=== INPUT ===
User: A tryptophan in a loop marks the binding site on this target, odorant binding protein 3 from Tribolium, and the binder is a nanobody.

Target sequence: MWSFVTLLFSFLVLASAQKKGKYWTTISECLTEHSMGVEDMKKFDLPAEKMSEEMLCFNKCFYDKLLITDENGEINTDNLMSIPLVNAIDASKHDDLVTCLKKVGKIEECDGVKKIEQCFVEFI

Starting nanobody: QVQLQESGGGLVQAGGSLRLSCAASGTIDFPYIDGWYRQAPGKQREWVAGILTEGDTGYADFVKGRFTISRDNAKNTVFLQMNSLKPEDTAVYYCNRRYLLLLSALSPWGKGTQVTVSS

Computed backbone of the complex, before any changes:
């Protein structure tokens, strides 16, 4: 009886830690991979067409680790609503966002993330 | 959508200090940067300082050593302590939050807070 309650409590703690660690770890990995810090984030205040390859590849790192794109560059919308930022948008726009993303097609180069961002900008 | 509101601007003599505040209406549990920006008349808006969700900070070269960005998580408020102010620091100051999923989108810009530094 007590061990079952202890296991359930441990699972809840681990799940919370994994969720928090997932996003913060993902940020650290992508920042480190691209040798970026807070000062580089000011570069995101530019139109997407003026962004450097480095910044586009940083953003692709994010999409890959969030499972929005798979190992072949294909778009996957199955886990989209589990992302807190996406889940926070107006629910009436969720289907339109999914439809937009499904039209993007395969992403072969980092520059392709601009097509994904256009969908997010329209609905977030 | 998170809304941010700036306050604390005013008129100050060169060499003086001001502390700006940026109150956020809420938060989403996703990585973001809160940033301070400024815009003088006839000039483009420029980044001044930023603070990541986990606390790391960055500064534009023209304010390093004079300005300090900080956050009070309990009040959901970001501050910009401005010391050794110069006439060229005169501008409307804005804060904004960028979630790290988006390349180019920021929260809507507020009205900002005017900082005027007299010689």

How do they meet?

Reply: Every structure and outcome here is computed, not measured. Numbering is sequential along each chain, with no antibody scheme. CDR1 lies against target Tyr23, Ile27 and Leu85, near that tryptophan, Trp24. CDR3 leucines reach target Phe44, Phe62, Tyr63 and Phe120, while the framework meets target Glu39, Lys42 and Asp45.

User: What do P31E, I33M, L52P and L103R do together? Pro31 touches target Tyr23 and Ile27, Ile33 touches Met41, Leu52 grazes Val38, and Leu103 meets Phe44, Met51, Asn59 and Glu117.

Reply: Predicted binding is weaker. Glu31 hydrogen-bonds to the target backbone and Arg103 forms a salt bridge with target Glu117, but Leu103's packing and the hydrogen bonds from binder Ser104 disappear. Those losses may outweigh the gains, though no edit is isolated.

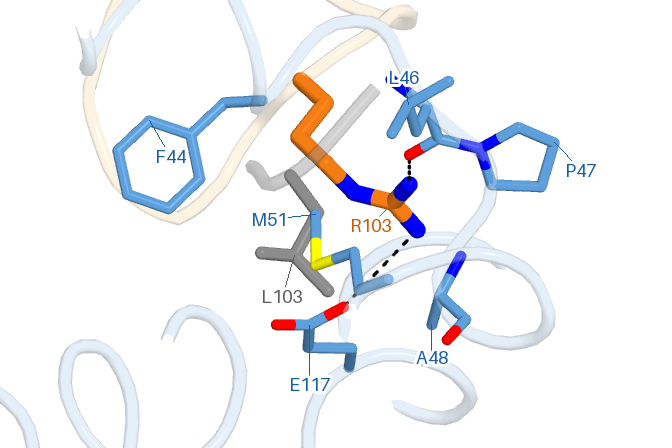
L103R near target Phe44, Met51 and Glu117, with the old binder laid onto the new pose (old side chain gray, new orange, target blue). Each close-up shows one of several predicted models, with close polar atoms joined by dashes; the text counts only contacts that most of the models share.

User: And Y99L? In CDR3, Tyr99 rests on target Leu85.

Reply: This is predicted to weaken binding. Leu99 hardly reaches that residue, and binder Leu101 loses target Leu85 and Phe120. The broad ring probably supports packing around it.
===
◆ INSTRUCTIONS FOR THE TASK
Starting at the line that contains "User: And Y99L?" and ending at the last line of the data, repeat each line exactly; include nothing else.

◆ SOLUTION TO THE EXERCISE
User: And Y99L? In CDR3, Tyr99 rests on target Leu85.

Reply: This is predicted to weaken binding. Leu99 hardly reaches that residue, and binder Leu101 loses target Leu85 and Phe120. The broad ring probably supports packing around it.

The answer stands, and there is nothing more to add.